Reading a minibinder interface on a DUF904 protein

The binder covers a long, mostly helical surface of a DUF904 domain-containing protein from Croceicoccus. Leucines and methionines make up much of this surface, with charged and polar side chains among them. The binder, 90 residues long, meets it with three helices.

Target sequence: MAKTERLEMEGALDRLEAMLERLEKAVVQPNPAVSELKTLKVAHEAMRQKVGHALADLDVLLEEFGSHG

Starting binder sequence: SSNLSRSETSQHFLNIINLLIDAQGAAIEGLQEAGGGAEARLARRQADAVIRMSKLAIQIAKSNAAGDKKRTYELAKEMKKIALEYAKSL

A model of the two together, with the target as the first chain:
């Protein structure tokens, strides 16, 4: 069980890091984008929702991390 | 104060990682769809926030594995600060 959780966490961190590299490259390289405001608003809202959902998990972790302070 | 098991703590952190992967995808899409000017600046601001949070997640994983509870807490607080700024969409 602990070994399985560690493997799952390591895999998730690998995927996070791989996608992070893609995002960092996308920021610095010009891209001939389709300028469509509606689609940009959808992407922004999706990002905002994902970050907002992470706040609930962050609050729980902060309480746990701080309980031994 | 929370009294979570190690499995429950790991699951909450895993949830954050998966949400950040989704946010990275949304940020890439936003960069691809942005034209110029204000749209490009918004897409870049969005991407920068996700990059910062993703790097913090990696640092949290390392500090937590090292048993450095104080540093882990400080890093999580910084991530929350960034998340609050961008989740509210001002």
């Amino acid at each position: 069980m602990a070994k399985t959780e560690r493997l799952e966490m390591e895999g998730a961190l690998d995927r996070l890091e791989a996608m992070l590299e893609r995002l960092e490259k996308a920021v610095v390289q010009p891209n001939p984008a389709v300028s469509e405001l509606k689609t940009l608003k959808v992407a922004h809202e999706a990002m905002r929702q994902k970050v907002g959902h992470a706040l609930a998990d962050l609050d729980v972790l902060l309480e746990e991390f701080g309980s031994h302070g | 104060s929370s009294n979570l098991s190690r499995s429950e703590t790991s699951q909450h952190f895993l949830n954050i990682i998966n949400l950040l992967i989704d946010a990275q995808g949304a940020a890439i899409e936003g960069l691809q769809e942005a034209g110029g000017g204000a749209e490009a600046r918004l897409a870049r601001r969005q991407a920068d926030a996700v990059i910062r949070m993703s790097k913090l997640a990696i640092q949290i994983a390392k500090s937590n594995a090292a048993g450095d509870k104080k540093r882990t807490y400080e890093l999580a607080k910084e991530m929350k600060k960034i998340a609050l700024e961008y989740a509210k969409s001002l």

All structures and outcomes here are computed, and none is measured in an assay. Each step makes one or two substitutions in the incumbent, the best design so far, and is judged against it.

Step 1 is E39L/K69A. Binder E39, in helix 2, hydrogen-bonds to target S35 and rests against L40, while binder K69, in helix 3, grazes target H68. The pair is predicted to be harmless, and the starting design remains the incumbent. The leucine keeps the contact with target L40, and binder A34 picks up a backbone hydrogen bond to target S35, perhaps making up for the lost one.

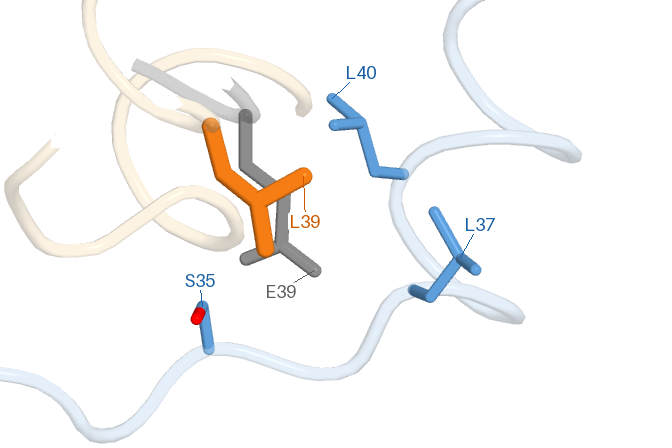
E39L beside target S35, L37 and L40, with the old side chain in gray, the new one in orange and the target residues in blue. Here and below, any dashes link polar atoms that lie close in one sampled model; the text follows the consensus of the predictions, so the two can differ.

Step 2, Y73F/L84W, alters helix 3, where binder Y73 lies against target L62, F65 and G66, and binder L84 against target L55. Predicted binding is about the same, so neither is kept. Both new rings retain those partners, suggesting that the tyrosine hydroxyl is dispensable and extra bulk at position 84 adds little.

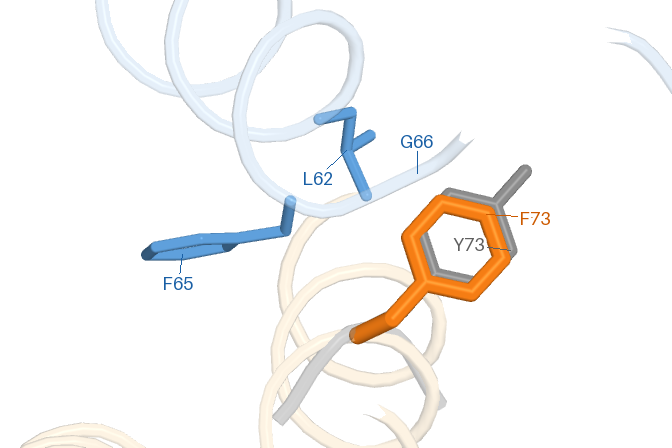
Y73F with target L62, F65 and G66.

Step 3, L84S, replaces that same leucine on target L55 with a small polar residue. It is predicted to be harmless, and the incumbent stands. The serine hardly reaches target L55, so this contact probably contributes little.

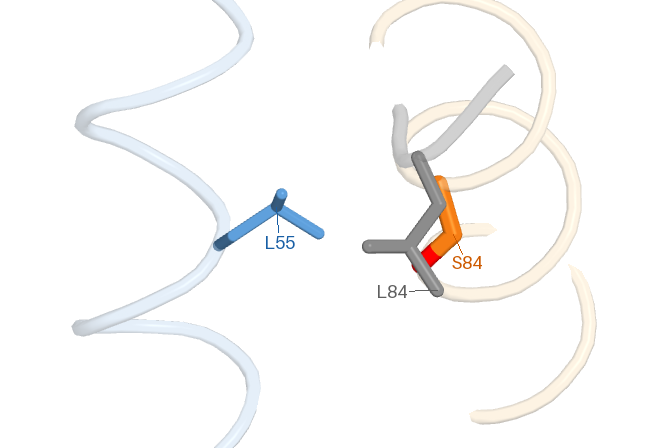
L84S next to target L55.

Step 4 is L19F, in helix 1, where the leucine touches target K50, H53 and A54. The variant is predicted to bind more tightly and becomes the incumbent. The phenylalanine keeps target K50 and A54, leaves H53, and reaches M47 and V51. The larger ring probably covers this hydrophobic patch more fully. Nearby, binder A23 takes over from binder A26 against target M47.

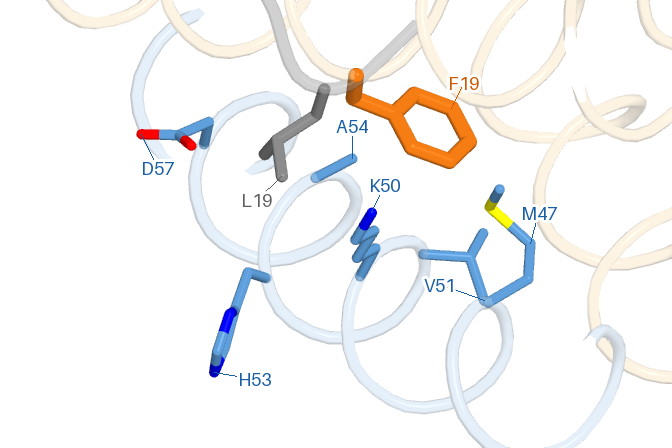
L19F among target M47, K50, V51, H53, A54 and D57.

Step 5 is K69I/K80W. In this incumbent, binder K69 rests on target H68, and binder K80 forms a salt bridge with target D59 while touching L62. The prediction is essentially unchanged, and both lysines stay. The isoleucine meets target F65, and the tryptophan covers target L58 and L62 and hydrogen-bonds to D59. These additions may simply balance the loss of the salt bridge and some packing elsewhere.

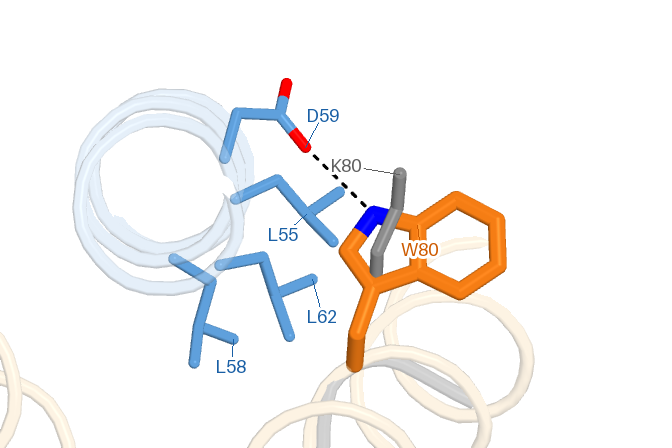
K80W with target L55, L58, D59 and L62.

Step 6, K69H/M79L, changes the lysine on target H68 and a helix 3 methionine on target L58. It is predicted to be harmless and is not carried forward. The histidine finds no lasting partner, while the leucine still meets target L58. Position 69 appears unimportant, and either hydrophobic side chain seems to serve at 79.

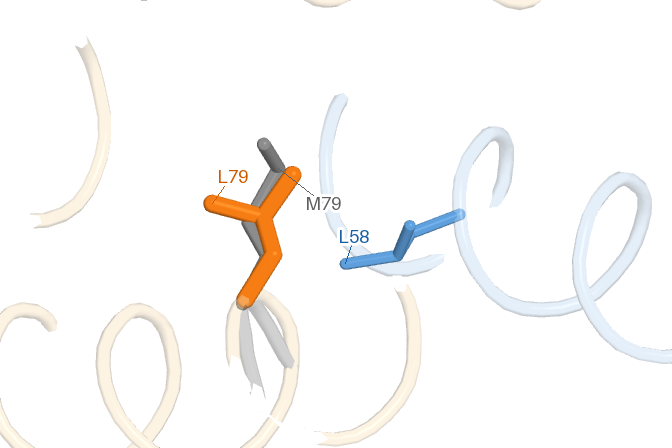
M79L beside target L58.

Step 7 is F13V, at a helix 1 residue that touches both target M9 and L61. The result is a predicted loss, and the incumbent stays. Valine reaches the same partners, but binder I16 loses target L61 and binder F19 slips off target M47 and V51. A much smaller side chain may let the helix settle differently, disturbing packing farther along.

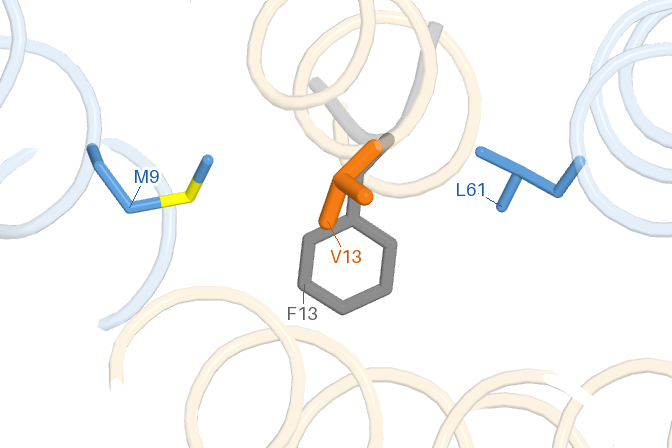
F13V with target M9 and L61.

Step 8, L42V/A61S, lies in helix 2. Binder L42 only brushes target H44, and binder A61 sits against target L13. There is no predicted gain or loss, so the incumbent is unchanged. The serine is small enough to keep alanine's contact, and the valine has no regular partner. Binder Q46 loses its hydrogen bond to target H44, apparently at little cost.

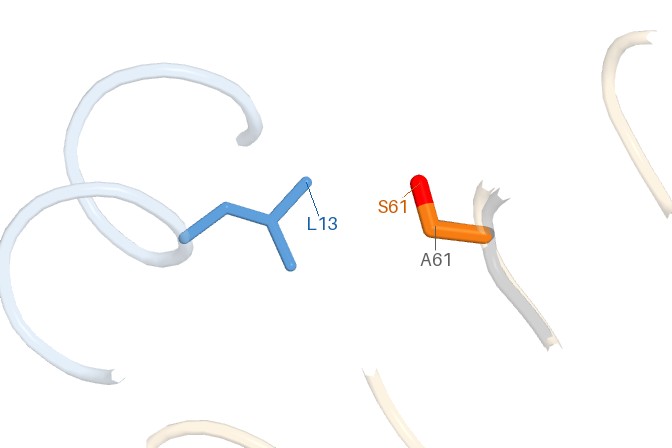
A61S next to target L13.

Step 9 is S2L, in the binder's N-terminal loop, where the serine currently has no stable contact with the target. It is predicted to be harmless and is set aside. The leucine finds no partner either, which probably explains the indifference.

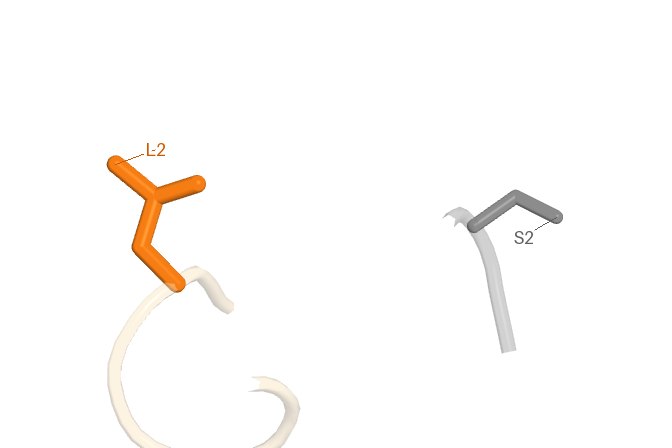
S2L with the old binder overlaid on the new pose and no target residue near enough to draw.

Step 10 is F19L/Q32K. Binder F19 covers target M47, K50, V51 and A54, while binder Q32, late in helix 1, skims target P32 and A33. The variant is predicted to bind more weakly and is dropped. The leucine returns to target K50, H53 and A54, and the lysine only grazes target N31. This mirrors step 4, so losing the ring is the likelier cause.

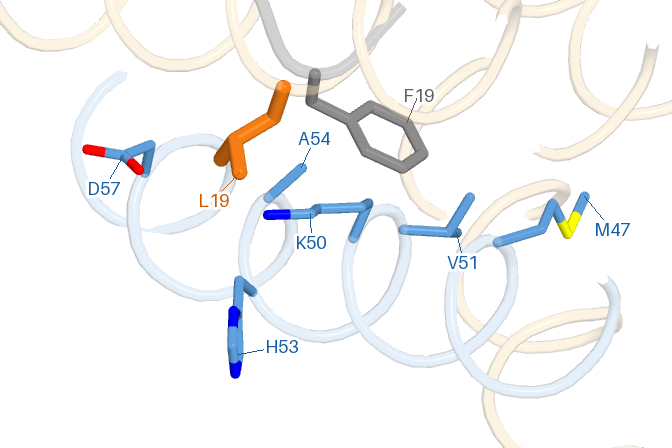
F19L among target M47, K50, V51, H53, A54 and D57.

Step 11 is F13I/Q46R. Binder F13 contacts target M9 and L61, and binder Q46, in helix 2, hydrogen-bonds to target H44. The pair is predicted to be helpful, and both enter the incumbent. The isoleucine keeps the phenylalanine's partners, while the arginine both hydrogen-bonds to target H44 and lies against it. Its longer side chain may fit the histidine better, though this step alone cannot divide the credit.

* _YOUR GOAL_
State how many lines in the entries above include the word "partners"; reply with the number alone.

* _OUTPUT FOR THIS EXERCISE_
3